*** Opening Dataset records ***

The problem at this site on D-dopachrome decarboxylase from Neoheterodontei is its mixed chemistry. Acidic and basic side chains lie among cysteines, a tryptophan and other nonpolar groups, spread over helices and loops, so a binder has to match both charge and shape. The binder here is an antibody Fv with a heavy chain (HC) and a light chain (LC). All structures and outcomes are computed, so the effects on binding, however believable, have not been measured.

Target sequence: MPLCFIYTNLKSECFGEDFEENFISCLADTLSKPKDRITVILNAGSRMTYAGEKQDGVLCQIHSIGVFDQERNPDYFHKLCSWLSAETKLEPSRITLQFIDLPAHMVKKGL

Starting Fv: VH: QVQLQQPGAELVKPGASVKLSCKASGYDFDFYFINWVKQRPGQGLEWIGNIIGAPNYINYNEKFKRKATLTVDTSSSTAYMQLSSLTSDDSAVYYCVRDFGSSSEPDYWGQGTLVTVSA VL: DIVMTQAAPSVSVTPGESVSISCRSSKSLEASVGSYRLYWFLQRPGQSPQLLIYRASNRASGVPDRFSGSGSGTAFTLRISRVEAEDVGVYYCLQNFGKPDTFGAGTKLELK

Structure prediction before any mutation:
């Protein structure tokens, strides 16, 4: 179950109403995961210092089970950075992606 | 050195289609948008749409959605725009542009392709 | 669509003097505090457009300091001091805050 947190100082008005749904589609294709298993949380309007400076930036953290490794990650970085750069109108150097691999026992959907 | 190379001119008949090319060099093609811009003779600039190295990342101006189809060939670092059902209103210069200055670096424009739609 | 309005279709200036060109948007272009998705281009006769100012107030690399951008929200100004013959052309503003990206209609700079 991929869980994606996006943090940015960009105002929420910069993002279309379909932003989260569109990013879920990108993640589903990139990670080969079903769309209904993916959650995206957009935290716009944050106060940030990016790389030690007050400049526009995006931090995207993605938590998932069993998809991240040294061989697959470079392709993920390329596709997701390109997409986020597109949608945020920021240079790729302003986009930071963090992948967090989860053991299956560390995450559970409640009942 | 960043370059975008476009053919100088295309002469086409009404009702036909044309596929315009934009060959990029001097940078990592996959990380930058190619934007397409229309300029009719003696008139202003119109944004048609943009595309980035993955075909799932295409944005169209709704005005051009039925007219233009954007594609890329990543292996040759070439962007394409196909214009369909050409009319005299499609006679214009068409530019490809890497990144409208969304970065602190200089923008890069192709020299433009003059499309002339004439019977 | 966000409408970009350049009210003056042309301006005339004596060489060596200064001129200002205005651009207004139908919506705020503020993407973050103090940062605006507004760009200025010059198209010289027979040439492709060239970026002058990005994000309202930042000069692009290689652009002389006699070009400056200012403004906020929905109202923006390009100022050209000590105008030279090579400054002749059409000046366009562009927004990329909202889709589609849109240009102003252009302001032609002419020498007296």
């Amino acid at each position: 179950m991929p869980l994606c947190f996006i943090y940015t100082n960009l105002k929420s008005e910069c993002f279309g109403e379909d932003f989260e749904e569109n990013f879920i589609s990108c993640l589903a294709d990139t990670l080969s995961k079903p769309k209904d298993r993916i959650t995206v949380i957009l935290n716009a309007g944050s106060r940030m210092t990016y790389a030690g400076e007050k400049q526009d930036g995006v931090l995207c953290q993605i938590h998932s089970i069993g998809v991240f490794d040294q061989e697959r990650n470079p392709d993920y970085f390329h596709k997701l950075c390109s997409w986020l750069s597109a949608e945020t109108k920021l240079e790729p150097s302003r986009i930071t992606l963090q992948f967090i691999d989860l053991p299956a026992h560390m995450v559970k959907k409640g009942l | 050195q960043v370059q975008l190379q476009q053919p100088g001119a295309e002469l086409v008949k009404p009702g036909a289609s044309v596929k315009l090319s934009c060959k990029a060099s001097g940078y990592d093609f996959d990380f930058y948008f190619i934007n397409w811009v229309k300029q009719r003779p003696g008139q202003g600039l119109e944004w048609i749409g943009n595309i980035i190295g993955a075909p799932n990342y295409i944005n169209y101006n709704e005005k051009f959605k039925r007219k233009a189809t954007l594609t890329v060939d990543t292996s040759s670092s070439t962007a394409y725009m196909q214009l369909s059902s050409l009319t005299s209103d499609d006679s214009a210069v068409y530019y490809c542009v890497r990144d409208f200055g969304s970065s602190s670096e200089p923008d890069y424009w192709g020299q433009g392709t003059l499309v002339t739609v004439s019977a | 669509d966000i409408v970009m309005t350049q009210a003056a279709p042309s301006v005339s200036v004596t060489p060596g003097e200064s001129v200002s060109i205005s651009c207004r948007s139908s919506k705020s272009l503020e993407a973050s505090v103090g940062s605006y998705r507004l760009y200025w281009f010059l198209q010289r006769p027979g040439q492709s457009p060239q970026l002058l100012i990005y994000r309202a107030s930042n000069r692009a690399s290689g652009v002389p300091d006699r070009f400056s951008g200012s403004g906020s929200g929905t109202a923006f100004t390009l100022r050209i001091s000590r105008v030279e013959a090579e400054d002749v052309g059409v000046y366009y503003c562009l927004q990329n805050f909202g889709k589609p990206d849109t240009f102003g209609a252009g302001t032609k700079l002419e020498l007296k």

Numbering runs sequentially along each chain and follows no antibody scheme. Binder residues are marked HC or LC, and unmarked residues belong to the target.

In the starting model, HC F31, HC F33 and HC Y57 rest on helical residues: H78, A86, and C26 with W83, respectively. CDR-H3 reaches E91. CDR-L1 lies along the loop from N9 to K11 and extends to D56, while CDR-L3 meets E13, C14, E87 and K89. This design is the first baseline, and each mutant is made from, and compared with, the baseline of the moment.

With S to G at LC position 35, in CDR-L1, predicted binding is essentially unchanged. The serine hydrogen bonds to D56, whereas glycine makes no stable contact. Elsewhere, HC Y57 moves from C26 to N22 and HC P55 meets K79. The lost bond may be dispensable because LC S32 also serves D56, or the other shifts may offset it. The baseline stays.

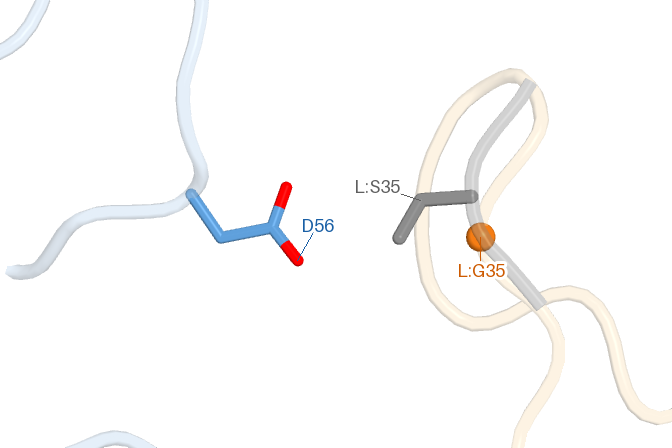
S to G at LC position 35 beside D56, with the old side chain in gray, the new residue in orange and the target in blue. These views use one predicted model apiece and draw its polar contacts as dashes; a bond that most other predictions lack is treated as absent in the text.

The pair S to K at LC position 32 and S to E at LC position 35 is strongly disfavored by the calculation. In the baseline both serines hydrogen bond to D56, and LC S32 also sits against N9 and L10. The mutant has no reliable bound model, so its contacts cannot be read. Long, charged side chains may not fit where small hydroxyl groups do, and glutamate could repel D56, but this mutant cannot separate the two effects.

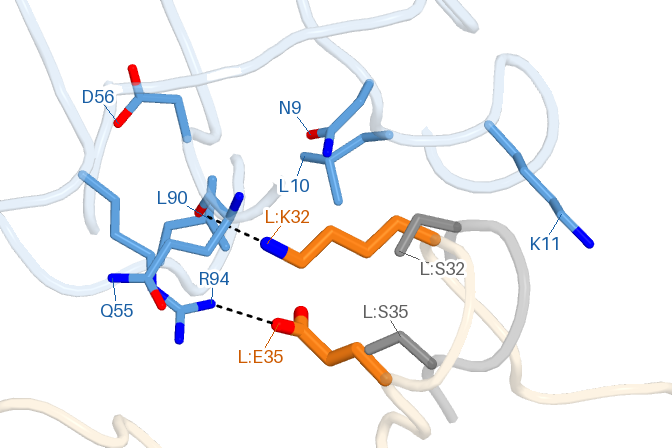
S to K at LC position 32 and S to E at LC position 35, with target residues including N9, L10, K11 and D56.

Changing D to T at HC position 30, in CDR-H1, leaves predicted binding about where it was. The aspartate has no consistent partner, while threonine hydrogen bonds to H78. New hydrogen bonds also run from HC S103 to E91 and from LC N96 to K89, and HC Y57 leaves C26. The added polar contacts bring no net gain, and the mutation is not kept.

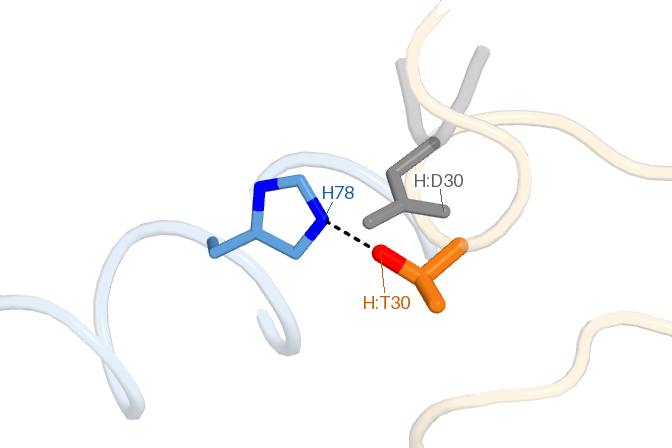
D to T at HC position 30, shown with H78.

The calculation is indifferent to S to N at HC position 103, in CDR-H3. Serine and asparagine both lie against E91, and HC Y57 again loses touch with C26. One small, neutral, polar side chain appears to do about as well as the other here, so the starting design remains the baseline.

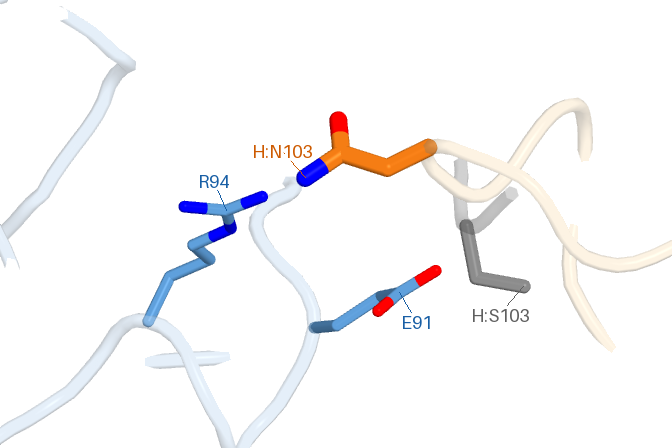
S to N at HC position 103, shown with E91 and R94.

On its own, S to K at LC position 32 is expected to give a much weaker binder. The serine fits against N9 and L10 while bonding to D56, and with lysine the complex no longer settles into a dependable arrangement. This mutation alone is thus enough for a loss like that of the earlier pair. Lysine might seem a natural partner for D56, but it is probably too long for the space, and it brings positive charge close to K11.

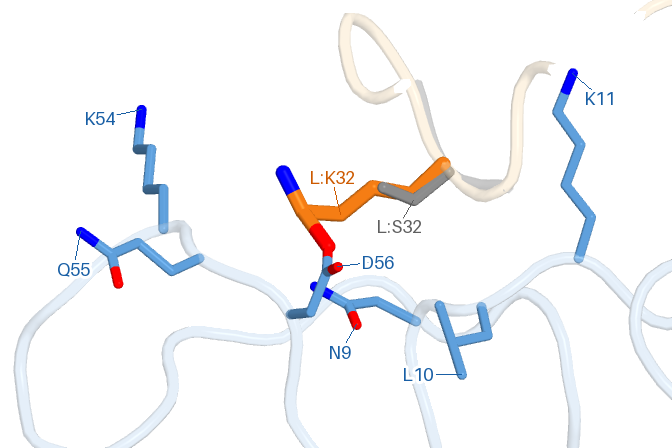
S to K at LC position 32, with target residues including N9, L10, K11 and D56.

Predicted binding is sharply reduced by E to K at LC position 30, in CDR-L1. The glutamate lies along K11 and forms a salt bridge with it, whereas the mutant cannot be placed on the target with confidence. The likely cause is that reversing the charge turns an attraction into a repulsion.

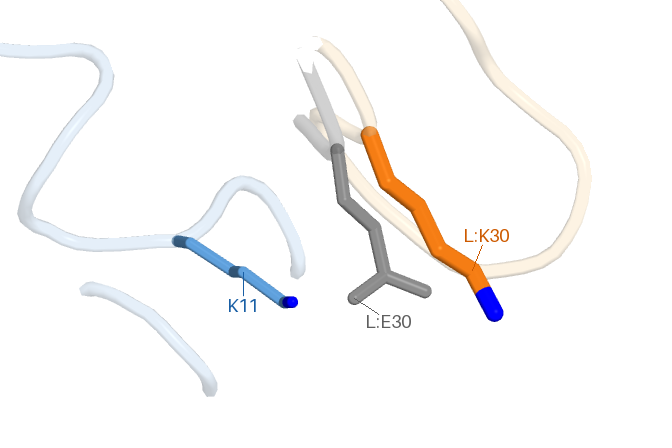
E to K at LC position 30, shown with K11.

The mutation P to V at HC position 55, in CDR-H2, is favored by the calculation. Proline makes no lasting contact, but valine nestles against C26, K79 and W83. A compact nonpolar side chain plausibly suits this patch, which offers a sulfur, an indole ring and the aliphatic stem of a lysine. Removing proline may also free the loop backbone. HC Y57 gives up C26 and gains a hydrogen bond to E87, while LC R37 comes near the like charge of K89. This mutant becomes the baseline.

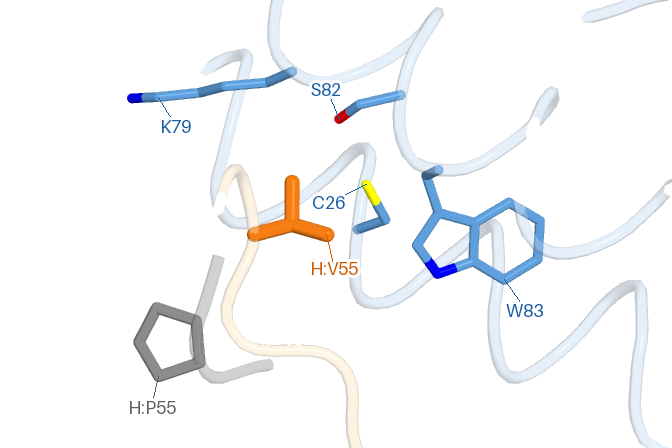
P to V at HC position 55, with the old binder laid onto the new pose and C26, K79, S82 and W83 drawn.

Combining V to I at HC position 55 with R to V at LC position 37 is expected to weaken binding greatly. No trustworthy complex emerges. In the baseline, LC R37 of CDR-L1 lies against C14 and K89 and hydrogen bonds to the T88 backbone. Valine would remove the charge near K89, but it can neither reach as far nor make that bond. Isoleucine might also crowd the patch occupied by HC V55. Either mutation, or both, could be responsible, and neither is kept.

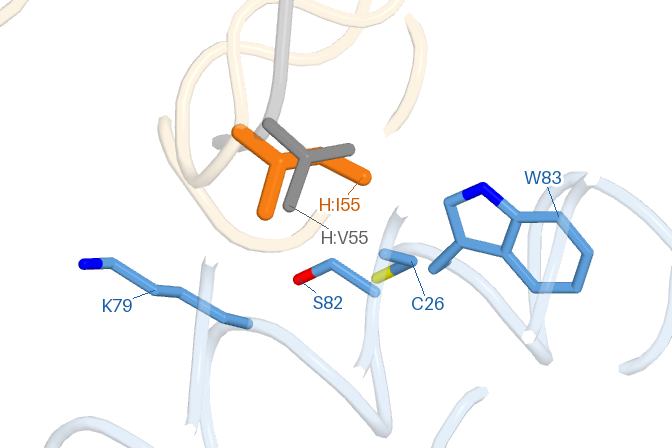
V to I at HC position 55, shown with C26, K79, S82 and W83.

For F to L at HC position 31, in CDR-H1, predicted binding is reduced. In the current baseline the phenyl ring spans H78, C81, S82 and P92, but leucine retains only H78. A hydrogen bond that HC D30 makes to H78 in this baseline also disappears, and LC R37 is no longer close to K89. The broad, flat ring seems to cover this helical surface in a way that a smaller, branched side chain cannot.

*** Closing Dataset records ***

Set the pictures aside and reproduce exactly the lines above, from the line holding "S to K at LC position 32, with" through the line holding "V to I at HC position 55, shown", both included, with nothing else.

:: Task solution ::
S to K at LC position 32, with target residues including N9, L10, K11 and D56.

Predicted binding is sharply reduced by E to K at LC position 30, in CDR-L1. The glutamate lies along K11 and forms a salt bridge with it, whereas the mutant cannot be placed on the target with confidence. The likely cause is that reversing the charge turns an attraction into a repulsion.

E to K at LC position 30, shown with K11.

The mutation P to V at HC position 55, in CDR-H2, is favored by the calculation. Proline makes no lasting contact, but valine nestles against C26, K79 and W83. A compact nonpolar side chain plausibly suits this patch, which offers a sulfur, an indole ring and the aliphatic stem of a lysine. Removing proline may also free the loop backbone. HC Y57 gives up C26 and gains a hydrogen bond to E87, while LC R37 comes near the like charge of K89. This mutant becomes the baseline.

P to V at HC position 55, with the old binder laid onto the new pose and C26, K79, S82 and W83 drawn.

Combining V to I at HC position 55 with R to V at LC position 37 is expected to weaken binding greatly. No trustworthy complex emerges. In the baseline, LC R37 of CDR-L1 lies against C14 and K89 and hydrogen bonds to the T88 backbone. Valine would remove the charge near K89, but it can neither reach as far nor make that bond. Isoleucine might also crowd the patch occupied by HC V55. Either mutation, or both, could be responsible, and neither is kept.

V to I at HC position 55, shown with C26, K79, S82 and W83.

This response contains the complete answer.